Being in this position as a parent can be both exciting and nerve-wracking. On one hand, these are the types of developmental milestones that we want our kids to have. It can be empowering and is another step towards their growth and independence. On the other hand, how do we know when they’re ready? We want to set them up for success.
As a mother of three and a pediatrician, I have been in the same tough spot. There are many factors to consider. I’d like to share some questions that parents can ask themselves to begin thinking about it:
8 Questions to Help Parents Decide When Their Kids Can Stay Home Alone
What is the temperament of my kids?
Are your kids calm and even-keeled? Do they think before they act? Or are they anxious and impulsive? Kids who tend to be more nervous or tend to make impulsive decisions may need supervision longer.
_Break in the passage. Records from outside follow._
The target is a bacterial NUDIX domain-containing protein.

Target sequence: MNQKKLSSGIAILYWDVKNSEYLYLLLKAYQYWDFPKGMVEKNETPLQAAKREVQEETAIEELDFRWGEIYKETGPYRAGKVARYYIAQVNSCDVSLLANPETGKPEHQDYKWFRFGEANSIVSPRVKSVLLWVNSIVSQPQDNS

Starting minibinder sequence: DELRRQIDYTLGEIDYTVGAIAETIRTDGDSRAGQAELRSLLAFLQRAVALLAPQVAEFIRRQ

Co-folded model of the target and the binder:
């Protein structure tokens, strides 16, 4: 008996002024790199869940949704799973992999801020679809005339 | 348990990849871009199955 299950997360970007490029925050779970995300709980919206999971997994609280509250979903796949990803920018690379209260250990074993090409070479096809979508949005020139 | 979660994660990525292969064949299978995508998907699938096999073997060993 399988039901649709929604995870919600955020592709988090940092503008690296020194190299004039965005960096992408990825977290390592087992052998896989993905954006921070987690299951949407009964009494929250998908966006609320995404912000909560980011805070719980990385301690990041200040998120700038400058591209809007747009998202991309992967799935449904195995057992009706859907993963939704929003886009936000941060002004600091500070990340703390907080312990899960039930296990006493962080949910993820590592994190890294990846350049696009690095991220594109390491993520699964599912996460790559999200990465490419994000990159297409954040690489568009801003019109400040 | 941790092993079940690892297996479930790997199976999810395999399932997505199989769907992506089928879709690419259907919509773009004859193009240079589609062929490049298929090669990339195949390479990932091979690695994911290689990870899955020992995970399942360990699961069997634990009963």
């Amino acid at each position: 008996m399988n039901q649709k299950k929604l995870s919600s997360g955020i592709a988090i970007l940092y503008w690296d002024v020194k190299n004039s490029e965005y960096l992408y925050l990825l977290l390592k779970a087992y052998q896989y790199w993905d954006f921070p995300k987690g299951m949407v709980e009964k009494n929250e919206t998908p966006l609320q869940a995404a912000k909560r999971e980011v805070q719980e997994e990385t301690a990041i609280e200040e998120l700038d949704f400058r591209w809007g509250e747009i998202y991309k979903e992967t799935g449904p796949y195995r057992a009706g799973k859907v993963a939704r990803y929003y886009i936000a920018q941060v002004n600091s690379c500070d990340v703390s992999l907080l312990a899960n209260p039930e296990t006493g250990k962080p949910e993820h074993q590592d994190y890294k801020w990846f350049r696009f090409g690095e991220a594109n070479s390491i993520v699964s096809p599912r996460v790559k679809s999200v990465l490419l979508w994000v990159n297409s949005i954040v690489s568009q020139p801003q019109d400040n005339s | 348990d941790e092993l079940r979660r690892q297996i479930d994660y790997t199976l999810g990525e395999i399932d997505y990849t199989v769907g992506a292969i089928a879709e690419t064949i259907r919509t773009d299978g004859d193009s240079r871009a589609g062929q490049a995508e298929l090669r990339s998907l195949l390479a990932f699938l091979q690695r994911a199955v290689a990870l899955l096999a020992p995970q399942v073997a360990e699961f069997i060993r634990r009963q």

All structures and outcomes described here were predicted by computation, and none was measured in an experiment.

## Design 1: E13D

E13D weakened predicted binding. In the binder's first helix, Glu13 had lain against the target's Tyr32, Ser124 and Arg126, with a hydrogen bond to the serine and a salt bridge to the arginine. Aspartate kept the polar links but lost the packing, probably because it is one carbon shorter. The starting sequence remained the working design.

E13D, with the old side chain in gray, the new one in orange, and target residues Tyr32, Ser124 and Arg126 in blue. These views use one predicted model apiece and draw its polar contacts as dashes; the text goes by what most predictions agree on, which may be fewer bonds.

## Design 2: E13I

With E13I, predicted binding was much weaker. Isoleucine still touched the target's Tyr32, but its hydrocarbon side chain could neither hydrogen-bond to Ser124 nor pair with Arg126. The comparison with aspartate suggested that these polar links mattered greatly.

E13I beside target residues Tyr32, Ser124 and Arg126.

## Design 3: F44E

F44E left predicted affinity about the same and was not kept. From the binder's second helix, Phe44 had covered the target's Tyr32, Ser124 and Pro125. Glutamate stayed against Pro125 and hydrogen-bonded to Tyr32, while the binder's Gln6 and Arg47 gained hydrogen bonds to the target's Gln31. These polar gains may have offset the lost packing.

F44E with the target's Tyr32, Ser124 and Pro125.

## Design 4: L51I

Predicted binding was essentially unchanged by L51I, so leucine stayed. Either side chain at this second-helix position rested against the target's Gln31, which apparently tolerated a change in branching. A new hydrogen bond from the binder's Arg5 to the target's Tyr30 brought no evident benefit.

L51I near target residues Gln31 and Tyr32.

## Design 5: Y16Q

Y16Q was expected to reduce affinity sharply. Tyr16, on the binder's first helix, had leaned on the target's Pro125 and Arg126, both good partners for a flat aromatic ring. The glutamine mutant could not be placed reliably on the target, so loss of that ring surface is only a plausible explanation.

Do they follow rules well?
Do your kids follow your directions, rules, and boundaries well when you are home? If they have a difficulty with this when you are home, they may have even more difficulty following rules when you are not. I get concerned about things like children making decisions about appropriate internet and TV use; this would be a good time to check your parental controls.
Can they self-entertain?
Your kids will need to entertain themselves while you’re away, and you’ll need to decide what you’re comfortable with them doing. Are you okay with them being on screens? Would you prefer them to read books and play board games? Set some ground rules and make sure everyone knows the expectations.
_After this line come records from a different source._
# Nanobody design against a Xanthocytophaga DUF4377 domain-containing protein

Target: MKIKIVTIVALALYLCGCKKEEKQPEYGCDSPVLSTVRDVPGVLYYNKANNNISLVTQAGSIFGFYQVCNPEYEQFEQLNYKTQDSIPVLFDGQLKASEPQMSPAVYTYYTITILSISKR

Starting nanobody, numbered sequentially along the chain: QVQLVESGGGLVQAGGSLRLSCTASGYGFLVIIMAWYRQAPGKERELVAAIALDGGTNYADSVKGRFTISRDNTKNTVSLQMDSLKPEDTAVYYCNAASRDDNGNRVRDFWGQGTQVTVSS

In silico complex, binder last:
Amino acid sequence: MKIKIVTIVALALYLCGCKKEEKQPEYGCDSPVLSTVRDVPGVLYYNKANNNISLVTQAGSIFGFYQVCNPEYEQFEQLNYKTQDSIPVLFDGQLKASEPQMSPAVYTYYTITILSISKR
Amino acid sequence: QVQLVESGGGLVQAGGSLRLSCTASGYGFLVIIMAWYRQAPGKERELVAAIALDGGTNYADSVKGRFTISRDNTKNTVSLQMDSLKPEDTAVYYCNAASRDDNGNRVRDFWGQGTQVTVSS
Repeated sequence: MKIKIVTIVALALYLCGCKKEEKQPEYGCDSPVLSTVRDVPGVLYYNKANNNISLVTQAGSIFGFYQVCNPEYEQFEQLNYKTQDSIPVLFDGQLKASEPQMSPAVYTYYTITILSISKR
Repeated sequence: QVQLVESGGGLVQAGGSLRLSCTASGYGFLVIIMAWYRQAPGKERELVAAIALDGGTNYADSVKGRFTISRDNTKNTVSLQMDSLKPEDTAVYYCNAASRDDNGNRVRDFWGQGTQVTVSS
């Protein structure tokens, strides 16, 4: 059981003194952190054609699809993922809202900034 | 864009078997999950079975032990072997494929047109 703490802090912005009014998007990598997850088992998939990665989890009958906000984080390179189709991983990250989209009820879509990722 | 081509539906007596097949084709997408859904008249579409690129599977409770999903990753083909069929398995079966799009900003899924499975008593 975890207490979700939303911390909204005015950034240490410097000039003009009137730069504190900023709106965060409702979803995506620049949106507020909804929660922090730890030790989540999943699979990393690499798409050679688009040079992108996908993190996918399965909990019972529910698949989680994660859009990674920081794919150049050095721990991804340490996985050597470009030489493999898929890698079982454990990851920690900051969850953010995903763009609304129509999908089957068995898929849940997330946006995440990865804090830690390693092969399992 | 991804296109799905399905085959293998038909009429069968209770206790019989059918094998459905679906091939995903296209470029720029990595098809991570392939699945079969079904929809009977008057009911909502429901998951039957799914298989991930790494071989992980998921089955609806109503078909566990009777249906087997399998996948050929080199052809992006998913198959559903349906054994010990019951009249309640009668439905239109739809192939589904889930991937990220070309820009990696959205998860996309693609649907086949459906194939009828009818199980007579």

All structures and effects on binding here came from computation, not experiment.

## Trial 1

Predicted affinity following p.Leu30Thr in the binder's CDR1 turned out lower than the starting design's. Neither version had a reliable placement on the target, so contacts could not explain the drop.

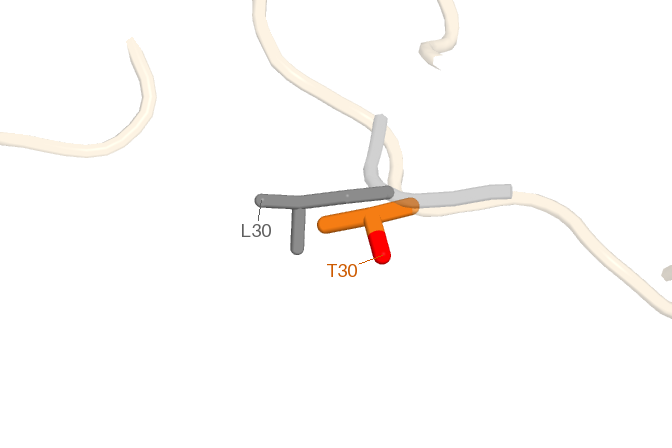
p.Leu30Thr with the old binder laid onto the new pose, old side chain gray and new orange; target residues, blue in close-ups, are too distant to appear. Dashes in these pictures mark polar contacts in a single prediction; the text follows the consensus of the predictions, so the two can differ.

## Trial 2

Are you comfortable with your neighborhood?
Do you live in a safe neighborhood? Do you have a neighbor with whom you trust to check in on your kids and help with any issues? Is there a neighbor’s house that they could go to in case of an emergency?
Can they care for their basic needs?
Can your kids prepare small snacks for themselves? Pour drinks? Do they know to avoid using the oven and stove? Can they clean up after themselves?
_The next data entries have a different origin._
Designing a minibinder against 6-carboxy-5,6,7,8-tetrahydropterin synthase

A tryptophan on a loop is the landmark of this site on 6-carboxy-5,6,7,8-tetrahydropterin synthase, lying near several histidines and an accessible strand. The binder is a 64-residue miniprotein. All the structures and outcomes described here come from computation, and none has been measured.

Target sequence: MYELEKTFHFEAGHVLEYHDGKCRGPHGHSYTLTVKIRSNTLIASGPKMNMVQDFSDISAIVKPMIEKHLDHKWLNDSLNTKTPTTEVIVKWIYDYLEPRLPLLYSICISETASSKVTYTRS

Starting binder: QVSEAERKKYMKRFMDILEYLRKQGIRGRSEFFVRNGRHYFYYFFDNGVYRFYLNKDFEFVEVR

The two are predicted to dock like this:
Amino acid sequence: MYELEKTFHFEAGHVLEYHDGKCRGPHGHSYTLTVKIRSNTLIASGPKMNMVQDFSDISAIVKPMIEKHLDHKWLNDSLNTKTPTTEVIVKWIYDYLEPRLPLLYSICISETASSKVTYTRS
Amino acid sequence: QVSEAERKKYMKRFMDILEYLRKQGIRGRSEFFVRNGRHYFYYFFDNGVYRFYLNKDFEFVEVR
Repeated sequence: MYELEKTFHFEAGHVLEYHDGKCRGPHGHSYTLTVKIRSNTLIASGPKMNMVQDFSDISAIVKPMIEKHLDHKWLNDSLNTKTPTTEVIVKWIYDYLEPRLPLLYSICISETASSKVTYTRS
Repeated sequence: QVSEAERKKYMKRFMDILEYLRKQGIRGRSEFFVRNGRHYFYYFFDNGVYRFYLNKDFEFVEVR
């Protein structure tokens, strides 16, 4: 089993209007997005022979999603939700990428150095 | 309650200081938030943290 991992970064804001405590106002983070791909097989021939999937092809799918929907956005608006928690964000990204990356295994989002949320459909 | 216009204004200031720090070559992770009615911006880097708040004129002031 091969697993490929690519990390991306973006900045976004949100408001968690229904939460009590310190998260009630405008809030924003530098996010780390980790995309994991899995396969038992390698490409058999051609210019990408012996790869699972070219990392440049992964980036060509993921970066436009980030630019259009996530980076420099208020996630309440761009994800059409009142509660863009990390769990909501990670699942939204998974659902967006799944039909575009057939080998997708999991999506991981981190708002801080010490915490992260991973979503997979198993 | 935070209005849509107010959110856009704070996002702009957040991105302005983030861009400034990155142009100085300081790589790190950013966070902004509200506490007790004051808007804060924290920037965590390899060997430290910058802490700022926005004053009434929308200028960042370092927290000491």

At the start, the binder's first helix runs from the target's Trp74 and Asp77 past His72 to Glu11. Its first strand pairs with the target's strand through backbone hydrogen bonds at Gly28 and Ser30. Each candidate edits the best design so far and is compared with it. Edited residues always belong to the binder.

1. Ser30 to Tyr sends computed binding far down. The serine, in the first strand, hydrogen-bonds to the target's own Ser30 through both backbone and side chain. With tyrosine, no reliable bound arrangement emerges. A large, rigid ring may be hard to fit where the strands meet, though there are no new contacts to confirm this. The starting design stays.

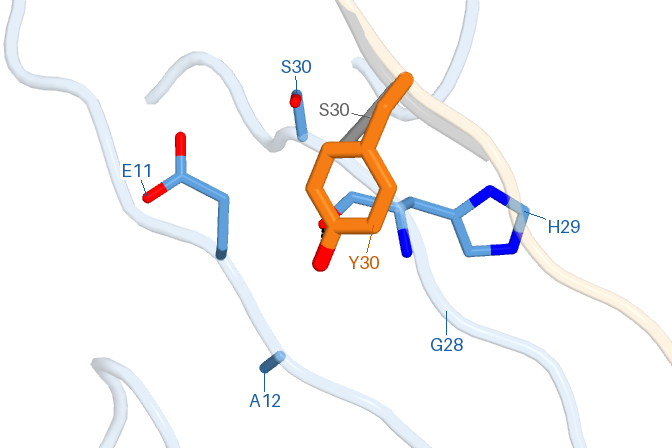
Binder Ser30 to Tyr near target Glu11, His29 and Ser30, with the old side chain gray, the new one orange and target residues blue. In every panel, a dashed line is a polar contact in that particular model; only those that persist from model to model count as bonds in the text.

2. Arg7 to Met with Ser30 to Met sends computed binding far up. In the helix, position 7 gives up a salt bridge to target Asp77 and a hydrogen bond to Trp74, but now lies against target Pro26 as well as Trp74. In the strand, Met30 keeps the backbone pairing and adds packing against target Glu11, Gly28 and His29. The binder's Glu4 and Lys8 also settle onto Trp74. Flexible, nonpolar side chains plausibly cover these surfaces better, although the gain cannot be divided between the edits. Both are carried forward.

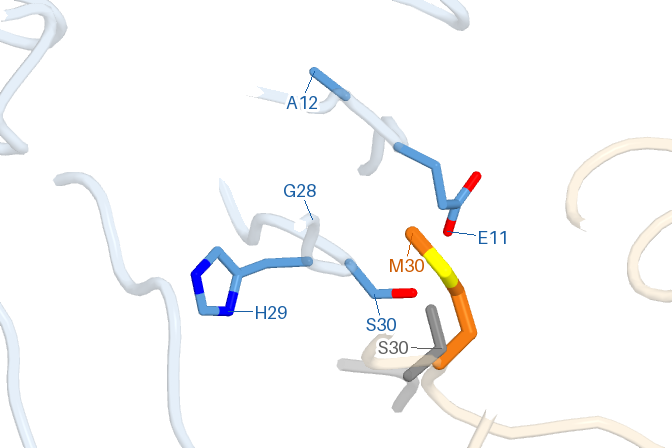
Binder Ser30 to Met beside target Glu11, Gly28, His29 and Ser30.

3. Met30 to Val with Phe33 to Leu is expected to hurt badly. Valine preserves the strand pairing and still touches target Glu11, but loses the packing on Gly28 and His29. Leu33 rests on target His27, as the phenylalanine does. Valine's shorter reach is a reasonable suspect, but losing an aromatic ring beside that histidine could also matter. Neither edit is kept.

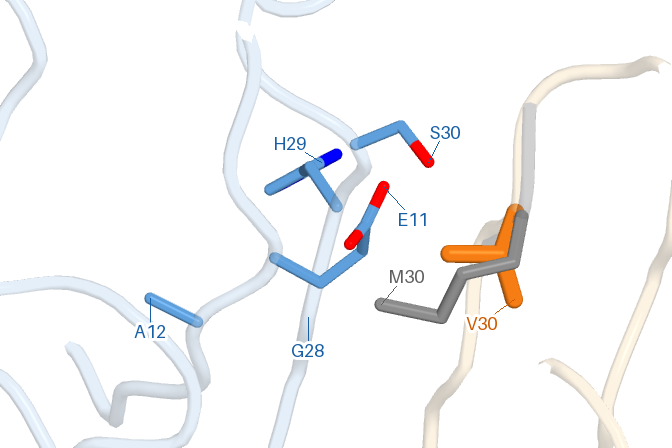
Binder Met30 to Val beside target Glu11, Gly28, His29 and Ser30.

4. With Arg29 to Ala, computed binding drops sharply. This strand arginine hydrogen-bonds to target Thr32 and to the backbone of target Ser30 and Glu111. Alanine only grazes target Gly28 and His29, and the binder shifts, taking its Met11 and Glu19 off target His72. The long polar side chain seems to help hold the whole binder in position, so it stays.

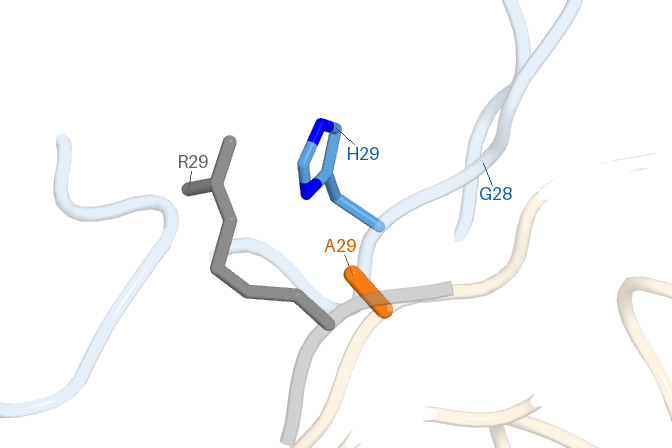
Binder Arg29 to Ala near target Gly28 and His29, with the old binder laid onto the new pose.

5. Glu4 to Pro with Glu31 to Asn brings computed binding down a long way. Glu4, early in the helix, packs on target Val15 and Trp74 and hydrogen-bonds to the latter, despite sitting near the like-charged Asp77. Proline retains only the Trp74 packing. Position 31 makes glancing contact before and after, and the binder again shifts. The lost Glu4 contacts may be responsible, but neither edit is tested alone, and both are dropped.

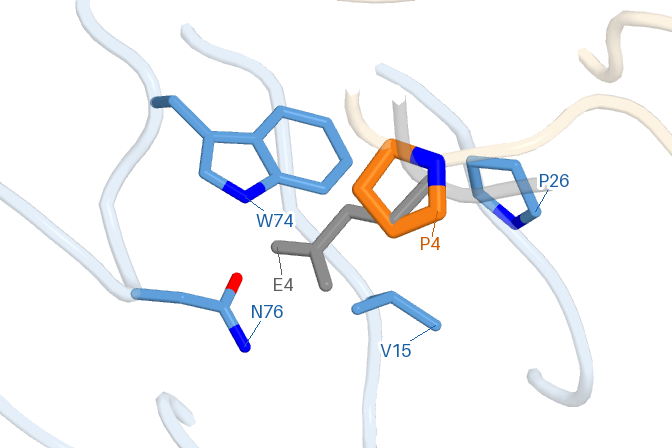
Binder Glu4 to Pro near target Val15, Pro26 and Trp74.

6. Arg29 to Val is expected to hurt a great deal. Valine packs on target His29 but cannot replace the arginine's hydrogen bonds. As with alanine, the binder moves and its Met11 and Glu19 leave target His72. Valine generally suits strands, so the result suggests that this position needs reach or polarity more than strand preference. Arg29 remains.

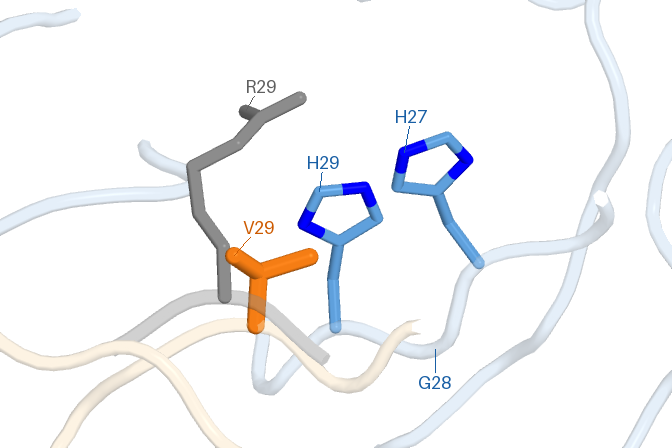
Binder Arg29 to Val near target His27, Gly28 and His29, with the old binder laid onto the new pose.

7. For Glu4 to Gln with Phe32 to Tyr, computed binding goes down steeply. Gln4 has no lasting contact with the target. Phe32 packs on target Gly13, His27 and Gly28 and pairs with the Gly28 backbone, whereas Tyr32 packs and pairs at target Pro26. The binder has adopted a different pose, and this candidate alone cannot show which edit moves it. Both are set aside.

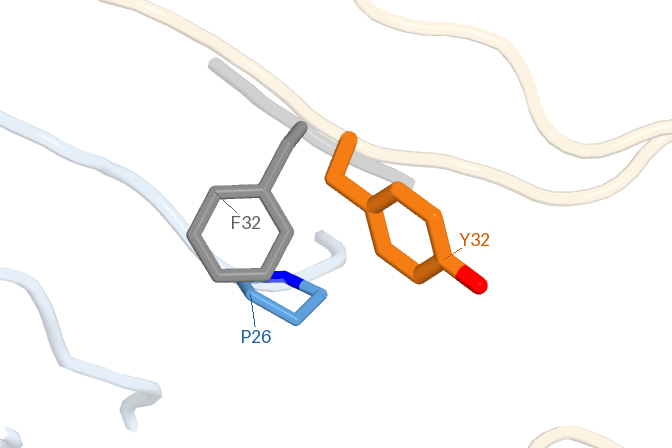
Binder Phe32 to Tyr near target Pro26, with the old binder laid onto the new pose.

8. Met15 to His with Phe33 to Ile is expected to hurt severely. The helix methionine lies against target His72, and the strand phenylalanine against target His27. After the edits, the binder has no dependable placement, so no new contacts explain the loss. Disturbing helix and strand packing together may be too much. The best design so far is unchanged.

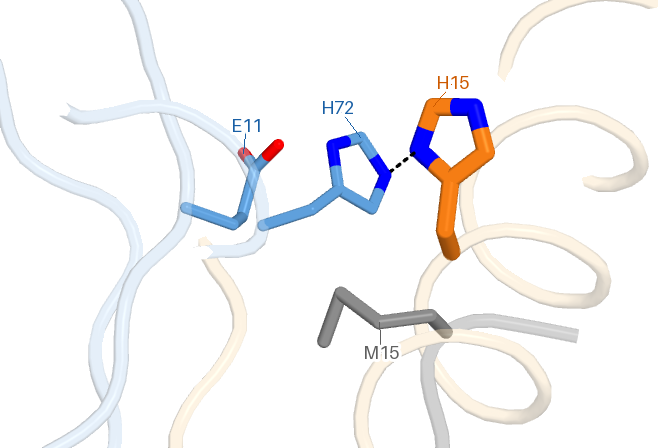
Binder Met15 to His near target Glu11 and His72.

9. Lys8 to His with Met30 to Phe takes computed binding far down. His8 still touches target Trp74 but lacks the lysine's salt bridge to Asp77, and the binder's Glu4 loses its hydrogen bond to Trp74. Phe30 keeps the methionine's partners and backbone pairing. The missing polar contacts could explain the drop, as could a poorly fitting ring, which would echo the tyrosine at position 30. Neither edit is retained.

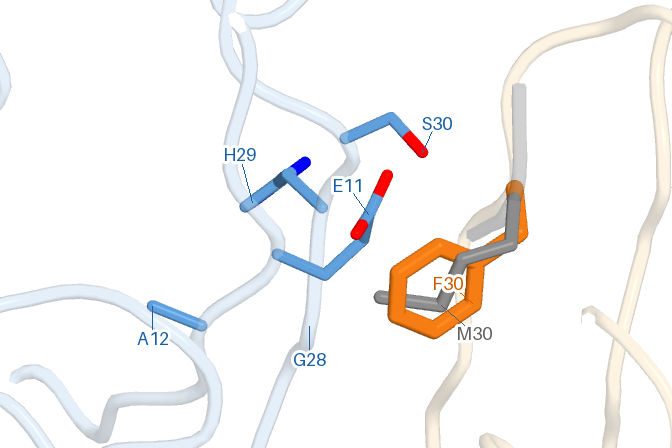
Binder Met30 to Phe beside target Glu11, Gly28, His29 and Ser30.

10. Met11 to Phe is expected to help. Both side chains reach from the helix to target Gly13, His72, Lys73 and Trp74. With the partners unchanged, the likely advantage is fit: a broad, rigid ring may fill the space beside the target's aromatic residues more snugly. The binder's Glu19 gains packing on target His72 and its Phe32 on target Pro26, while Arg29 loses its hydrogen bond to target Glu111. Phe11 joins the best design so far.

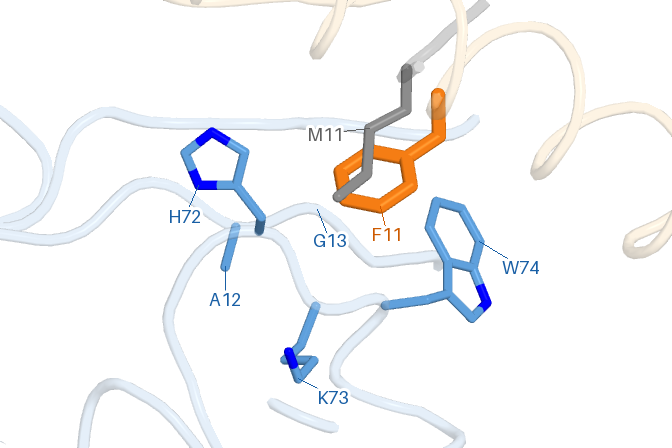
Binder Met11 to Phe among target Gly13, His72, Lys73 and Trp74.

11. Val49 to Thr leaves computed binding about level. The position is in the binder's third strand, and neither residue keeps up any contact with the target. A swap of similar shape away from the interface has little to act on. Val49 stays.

Do you have a safety/emergency plan?
You’ll want to set some safety rules and guidelines for the house. Who should they call in an emergency? Do they know how to call 911? Do they have a way to communicate with you? When should they open the door and not open the door? What should they do if there’s a fire? Run through potential scenarios and have a plan so the child feels prepared and confident how to act in these situations. They should also be able to recite their full name, address, and phone number.
Will they be responsible for siblings?
It’s one thing for a child to be able to stay home by himself, but it takes an even more mature, capable child to be responsible for a sibling.
Have they practiced?
They may find it helpful to begin with small increments. During the day time, start with leaving your child alone while you take a 10-minute walk. Then run a quick errand. Build up to an hour or two. Allow them to practice their skills and gain confidence over time. I would like to note that nighttime is not the best time to practice, nor is it the best time for kids to stay home alone. It requires a whole different level of consideration.
In my mind, the length of time a child can be left alone should be proportional to their age, maturity level, and comfort with being left alone. If your kids are old and mature enough to stay home alone for longer periods during the day time, I recommend having a schedule to keep them busy, including some chores. Also, have a designated check-in time to make sure that everything is going well. These things teach them how to be responsible and to take care of themselves, which will help them as they continue to grow and mature.